*Your task*
Pick each line that has "prediction" out of the records.

*Exercise material*

[Start of Attachment]

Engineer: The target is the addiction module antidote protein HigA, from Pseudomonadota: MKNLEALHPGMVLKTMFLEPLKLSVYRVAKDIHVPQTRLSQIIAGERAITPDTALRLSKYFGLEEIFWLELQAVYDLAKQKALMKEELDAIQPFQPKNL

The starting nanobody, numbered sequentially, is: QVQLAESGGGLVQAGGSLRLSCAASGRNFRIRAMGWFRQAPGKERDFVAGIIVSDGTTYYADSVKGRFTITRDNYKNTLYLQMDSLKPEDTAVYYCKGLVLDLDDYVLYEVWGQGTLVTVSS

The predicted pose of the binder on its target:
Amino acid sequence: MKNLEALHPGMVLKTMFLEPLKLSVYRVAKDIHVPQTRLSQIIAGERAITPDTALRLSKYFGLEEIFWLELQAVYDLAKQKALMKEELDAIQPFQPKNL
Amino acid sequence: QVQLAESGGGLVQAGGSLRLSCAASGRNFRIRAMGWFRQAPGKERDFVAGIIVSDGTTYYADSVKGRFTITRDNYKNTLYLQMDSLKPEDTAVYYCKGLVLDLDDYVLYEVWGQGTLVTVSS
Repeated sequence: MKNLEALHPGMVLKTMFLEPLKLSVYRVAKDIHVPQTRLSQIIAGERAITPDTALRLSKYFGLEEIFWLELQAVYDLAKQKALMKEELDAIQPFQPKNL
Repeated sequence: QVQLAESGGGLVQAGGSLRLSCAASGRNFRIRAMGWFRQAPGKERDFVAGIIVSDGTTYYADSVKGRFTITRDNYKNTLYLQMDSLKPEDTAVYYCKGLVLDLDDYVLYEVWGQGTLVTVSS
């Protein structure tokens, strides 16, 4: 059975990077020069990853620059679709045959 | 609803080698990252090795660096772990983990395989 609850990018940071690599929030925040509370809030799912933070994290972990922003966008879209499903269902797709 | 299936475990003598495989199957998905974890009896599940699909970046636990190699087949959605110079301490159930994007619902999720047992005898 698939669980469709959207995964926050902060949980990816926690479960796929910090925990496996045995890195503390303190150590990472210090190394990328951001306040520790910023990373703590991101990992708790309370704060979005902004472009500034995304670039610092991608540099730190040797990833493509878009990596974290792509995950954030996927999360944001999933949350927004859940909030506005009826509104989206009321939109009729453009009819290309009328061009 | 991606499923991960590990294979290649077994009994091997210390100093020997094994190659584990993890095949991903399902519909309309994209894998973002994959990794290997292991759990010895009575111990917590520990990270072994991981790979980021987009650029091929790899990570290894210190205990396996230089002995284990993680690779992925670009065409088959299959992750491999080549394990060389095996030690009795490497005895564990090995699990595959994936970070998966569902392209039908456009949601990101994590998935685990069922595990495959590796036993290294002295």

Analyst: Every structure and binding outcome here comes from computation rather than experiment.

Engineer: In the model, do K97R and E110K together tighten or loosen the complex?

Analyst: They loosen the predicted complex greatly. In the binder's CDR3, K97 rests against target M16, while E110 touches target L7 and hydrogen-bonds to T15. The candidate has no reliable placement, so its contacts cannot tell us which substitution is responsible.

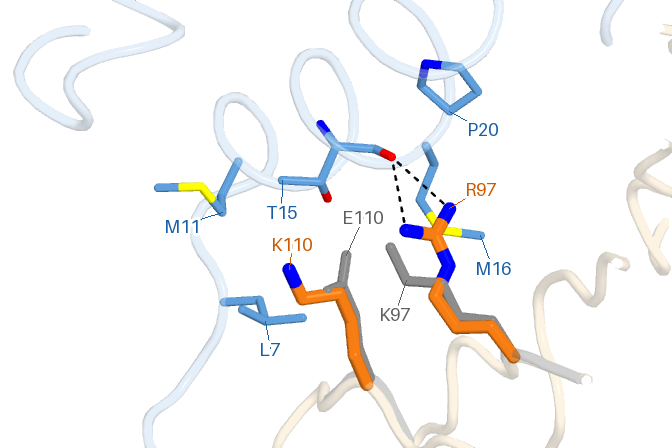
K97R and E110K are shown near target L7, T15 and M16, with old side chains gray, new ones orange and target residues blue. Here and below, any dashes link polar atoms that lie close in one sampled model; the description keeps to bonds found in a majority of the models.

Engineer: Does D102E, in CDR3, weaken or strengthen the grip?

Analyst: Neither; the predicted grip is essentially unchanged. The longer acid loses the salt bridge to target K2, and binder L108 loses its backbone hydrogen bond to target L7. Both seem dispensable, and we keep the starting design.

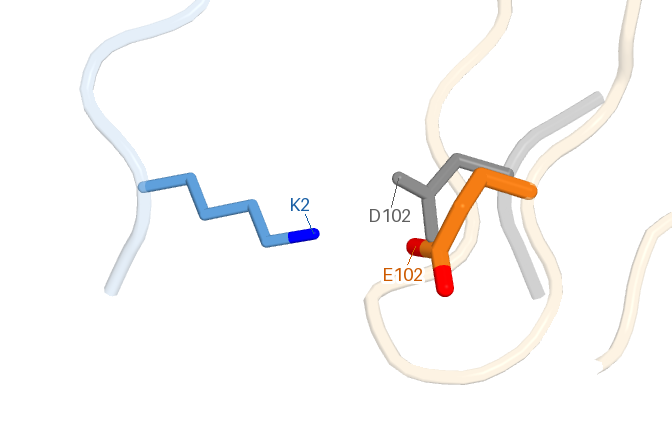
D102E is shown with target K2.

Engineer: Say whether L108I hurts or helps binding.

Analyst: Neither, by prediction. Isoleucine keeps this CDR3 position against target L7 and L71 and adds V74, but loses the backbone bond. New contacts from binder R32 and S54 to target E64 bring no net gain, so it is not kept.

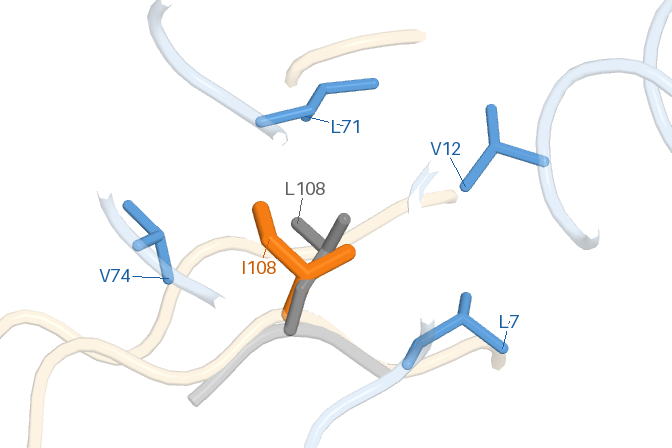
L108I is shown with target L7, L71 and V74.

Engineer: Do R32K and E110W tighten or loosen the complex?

[End of Attachment]
[Start of Attachment]

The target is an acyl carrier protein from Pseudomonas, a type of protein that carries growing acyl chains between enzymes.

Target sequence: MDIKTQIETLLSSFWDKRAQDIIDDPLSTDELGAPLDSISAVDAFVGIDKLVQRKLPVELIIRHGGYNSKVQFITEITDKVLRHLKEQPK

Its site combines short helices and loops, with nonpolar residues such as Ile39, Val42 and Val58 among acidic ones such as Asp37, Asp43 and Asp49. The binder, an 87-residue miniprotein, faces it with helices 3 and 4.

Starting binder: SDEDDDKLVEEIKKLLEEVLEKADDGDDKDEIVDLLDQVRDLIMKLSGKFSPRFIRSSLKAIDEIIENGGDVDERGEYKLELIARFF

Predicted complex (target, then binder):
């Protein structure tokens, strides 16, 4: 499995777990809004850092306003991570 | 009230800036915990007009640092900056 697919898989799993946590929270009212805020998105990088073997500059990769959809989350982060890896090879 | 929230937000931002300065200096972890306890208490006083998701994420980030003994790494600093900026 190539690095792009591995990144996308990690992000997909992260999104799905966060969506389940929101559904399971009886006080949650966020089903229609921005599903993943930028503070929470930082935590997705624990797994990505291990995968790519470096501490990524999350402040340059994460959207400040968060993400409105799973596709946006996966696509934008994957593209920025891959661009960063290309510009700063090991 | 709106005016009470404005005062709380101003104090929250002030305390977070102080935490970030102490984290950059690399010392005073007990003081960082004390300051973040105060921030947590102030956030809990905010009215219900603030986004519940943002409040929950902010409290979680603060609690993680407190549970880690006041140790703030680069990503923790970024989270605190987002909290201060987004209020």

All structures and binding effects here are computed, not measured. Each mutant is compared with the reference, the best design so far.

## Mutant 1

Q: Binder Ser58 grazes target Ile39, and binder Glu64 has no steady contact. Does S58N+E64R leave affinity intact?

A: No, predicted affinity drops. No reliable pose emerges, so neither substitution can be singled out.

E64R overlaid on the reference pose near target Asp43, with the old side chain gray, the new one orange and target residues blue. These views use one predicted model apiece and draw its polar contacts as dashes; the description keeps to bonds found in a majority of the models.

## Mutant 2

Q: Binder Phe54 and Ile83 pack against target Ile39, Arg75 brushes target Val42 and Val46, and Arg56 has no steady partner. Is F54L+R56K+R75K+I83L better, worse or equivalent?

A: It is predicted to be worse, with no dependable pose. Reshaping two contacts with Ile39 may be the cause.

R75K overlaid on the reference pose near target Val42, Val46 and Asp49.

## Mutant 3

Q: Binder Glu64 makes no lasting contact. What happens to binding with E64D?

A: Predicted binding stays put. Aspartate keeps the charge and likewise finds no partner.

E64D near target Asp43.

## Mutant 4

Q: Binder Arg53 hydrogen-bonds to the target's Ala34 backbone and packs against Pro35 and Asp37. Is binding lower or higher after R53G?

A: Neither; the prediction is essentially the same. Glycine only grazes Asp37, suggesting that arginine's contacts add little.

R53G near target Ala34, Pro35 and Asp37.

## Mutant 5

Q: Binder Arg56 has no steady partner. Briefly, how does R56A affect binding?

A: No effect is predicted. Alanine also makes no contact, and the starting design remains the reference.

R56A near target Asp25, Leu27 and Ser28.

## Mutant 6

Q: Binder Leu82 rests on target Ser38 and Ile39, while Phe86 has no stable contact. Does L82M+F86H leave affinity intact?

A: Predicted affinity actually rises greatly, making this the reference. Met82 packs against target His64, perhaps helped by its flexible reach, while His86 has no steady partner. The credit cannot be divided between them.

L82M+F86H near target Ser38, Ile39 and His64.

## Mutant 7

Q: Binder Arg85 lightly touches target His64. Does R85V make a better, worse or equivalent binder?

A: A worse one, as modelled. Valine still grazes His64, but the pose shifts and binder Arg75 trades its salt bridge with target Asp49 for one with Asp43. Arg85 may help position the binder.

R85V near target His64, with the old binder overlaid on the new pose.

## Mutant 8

[End of Attachment]

*Answer below*
Analyst: Neither, by prediction. Isoleucine keeps this CDR3 position against target L7 and L71 and adds V74, but loses the backbone bond. New contacts from binder R32 and S54 to target E64 bring no net gain, so it is not kept.
A: Neither; the prediction is essentially the same. Glycine only grazes Asp37, suggesting that arginine's contacts add little.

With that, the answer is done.